Everything in the listing below must be reproduced exactly, apart from its images.
────────────────────
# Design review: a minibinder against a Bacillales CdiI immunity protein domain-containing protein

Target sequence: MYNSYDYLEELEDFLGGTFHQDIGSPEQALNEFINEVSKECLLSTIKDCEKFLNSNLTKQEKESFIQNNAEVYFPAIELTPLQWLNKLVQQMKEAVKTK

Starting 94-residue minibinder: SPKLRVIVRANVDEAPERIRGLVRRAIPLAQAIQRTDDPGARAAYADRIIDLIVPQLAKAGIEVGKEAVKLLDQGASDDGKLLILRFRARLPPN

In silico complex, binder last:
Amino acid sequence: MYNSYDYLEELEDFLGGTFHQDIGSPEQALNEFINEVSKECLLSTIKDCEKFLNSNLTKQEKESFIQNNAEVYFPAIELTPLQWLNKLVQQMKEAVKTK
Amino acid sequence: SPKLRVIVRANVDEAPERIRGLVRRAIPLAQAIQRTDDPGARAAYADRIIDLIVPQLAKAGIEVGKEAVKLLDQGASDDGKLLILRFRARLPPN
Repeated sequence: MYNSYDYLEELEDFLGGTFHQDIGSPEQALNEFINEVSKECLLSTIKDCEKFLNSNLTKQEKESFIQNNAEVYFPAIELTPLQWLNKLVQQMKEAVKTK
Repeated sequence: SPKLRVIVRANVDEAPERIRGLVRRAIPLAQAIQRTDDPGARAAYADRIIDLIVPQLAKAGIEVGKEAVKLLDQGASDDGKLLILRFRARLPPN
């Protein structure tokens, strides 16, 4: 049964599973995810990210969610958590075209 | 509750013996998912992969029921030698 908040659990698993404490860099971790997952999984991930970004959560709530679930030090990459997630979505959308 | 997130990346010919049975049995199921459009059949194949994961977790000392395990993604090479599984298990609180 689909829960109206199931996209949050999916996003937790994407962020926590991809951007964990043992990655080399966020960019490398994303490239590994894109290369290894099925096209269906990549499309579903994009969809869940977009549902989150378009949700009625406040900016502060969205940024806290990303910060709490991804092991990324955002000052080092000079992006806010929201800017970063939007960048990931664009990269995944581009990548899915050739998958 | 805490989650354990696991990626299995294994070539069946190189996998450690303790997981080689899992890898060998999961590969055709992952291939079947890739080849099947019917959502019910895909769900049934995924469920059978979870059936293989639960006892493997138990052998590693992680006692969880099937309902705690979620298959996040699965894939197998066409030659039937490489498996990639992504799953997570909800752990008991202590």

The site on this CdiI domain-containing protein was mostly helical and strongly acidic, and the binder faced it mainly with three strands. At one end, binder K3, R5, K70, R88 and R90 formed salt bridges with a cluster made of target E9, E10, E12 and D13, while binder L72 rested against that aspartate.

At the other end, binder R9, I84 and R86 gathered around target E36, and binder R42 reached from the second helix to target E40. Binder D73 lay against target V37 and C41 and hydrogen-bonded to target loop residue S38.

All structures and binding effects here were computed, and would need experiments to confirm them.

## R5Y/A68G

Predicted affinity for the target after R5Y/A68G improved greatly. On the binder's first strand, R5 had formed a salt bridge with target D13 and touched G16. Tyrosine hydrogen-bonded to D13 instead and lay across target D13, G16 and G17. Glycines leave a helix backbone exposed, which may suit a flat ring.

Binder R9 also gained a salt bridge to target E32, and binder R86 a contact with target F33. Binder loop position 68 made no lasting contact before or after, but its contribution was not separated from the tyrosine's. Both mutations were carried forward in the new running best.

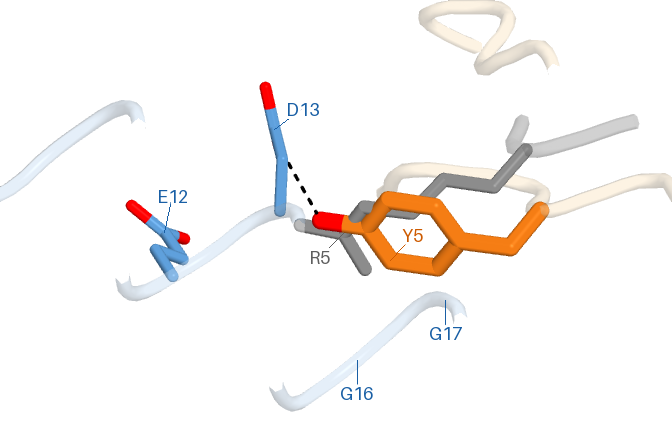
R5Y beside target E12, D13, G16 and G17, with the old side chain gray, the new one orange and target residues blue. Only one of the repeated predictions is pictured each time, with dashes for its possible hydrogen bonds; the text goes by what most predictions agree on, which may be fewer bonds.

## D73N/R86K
────────────────────
▶ Answer
# Design review: a minibinder against a Bacillales CdiI immunity protein domain-containing protein

Target sequence: MYNSYDYLEELEDFLGGTFHQDIGSPEQALNEFINEVSKECLLSTIKDCEKFLNSNLTKQEKESFIQNNAEVYFPAIELTPLQWLNKLVQQMKEAVKTK

Starting 94-residue minibinder: SPKLRVIVRANVDEAPERIRGLVRRAIPLAQAIQRTDDPGARAAYADRIIDLIVPQLAKAGIEVGKEAVKLLDQGASDDGKLLILRFRARLPPN

In silico complex, binder last:
Amino acid sequence: MYNSYDYLEELEDFLGGTFHQDIGSPEQALNEFINEVSKECLLSTIKDCEKFLNSNLTKQEKESFIQNNAEVYFPAIELTPLQWLNKLVQQMKEAVKTK
Amino acid sequence: SPKLRVIVRANVDEAPERIRGLVRRAIPLAQAIQRTDDPGARAAYADRIIDLIVPQLAKAGIEVGKEAVKLLDQGASDDGKLLILRFRARLPPN
Repeated sequence: MYNSYDYLEELEDFLGGTFHQDIGSPEQALNEFINEVSKECLLSTIKDCEKFLNSNLTKQEKESFIQNNAEVYFPAIELTPLQWLNKLVQQMKEAVKTK
Repeated sequence: SPKLRVIVRANVDEAPERIRGLVRRAIPLAQAIQRTDDPGARAAYADRIIDLIVPQLAKAGIEVGKEAVKLLDQGASDDGKLLILRFRARLPPN
């Protein structure tokens, strides 16, 4: 049964599973995810990210969610958590075209 | 509750013996998912992969029921030698 908040659990698993404490860099971790997952999984991930970004959560709530679930030090990459997630979505959308 | 997130990346010919049975049995199921459009059949194949994961977790000392395990993604090479599984298990609180 689909829960109206199931996209949050999916996003937790994407962020926590991809951007964990043992990655080399966020960019490398994303490239590994894109290369290894099925096209269906990549499309579903994009969809869940977009549902989150378009949700009625406040900016502060969205940024806290990303910060709490991804092991990324955002000052080092000079992006806010929201800017970063939007960048990931664009990269995944581009990548899915050739998958 | 805490989650354990696991990626299995294994070539069946190189996998450690303790997981080689899992890898060998999961590969055709992952291939079947890739080849099947019917959502019910895909769900049934995924469920059978979870059936293989639960006892493997138990052998590693992680006692969880099937309902705690979620298959996040699965894939197998066409030659039937490489498996990639992504799953997570909800752990008991202590």

The site on this CdiI domain-containing protein was mostly helical and strongly acidic, and the binder faced it mainly with three strands. At one end, binder K3, R5, K70, R88 and R90 formed salt bridges with a cluster made of target E9, E10, E12 and D13, while binder L72 rested against that aspartate.

At the other end, binder R9, I84 and R86 gathered around target E36, and binder R42 reached from the second helix to target E40. Binder D73 lay against target V37 and C41 and hydrogen-bonded to target loop residue S38.

All structures and binding effects here were computed, and would need experiments to confirm them.

## R5Y/A68G

Predicted affinity for the target after R5Y/A68G improved greatly. On the binder's first strand, R5 had formed a salt bridge with target D13 and touched G16. Tyrosine hydrogen-bonded to D13 instead and lay across target D13, G16 and G17. Glycines leave a helix backbone exposed, which may suit a flat ring.

Binder R9 also gained a salt bridge to target E32, and binder R86 a contact with target F33. Binder loop position 68 made no lasting contact before or after, but its contribution was not separated from the tyrosine's. Both mutations were carried forward in the new running best.

R5Y beside target E12, D13, G16 and G17, with the old side chain gray, the new one orange and target residues blue. Only one of the repeated predictions is pictured each time, with dashes for its possible hydrogen bonds; the text goes by what most predictions agree on, which may be fewer bonds.

## D73N/R86K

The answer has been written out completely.